How do I qualify for an Equity Release plan?

The criteria varies between providers but as a general rule schemes are available for homeowners aged 55 and above.  You must own your own home and paid off any previous mortgages or be prepared to clear the existing mortgages from the proceeds of the equity release plan.  Your property must have a minimum value and be in a reasonable state or repair.

How do I know which plan is best for me?

It is essential you take specialist advice from an Independent Financial Adviser who will go through your personal circumstances and advise on the most appropriate product to suit your individual needs.

Why do I need an independent solicitor to advise me?

It is a requirement that you take independent advice from a solicitor who is not connected with the provider themselves.

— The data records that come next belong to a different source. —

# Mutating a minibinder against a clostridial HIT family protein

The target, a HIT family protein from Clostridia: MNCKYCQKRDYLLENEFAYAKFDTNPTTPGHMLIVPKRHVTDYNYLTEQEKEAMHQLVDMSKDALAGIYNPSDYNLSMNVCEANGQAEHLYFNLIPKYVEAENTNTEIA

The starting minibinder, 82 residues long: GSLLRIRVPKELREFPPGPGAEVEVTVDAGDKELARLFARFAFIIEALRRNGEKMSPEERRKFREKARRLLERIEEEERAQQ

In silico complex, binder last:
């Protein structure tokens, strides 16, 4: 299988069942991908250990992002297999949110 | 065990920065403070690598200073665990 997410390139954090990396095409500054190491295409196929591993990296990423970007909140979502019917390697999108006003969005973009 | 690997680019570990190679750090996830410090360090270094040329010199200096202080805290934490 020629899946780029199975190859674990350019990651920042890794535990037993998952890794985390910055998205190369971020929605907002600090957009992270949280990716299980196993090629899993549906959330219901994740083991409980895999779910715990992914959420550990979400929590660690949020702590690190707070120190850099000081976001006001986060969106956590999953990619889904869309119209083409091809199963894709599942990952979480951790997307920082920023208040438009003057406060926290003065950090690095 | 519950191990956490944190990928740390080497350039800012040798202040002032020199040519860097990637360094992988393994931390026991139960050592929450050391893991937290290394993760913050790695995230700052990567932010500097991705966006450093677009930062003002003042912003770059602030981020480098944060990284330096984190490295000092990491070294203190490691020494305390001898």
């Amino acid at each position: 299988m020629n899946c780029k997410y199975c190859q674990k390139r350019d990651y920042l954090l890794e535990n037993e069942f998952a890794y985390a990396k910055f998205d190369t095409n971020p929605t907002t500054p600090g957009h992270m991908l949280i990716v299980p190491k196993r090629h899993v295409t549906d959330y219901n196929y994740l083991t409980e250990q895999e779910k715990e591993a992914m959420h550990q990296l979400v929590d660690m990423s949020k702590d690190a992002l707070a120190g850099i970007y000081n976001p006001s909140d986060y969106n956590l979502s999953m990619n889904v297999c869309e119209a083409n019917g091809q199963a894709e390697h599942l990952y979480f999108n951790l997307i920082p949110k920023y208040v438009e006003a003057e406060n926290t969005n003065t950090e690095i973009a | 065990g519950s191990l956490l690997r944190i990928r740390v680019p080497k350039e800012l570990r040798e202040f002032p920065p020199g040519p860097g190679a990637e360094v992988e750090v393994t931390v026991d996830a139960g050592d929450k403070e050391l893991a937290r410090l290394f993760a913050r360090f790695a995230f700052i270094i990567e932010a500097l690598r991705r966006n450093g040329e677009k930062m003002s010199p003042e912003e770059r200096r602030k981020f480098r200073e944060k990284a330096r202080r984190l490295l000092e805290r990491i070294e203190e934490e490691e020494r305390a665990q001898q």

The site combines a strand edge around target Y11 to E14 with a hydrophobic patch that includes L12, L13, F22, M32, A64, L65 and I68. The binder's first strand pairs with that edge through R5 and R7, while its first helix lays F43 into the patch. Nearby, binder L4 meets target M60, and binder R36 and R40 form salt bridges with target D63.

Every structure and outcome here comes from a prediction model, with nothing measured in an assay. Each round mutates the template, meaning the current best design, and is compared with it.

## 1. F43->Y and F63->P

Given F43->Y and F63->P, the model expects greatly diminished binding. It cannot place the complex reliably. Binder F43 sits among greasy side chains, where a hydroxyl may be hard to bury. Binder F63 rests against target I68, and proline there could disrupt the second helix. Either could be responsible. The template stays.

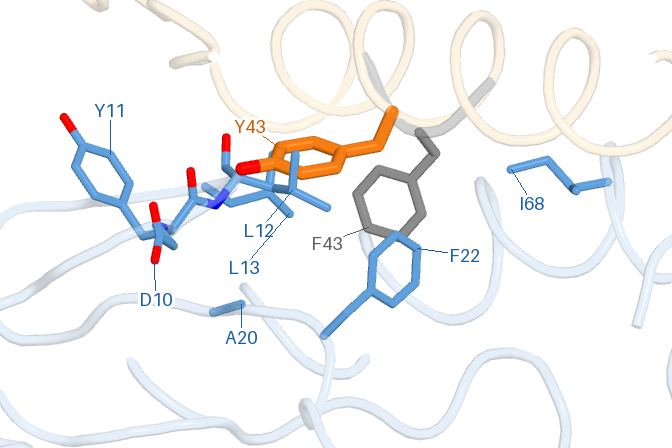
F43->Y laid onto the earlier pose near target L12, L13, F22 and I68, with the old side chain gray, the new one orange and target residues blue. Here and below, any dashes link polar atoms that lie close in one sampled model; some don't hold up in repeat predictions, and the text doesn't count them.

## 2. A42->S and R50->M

Whilst the providers of equity release will have their own solicitors preparing the documentation it is essential you instruct an independent solicitor who can advise you on the paperwork and request the funds on your behalf.  The specialist team at Fisher Jones Greenwood can take you through this process as smoothly as possible.

How much money can I raise?

This depends on your age and the value of your property.  The older you are the higher percentage you can borrow.  On average this can be between 20% and 50%.

Will I still own my home?

With lifetime mortgages you will continue to have full ownership of your home.  The lifetime mortgage provider takes a legal charge over your home similar to a traditional mortgage.  The main difference being you do not make any repayments until your death or if you move into residential care permanently.  If however you opt for a home reversion scheme the percentage of ownership purchased by the home reversion company transfers to them.  If for example the home reversion company purchases 50% of your home you retain a beneficial interest in the remaining 50% of your home that you own.

How much will I owe at the end of the plan?

When your property is eventually sold the provider will take the original loan amount together with interest that has been rolled up over the loan period.  As long as the provider is a member of the SHIP scheme (Safe Home Income Plan) you will never owe more than the sale value of your property.

Will my children still receive an inheritance?

This will depend on the value of your home when it is sold compared with the amount outstanding under the lifetime mortgageIt is possible to have a protected inheritance option which will enable some cash to pass on to your children on death.

Will Equity Release alter my inheritance tax liability?

For inheritance tax purposes the equity release plan will be treated as a debt against your estate which will in turn reduce your inheritance tax liability.

I am in receipt of benefits will this be affected by taking out Equity Release?

The simple answer to this is any benefits may be affected.  For this reason you should check with the benefits agency before proceeding.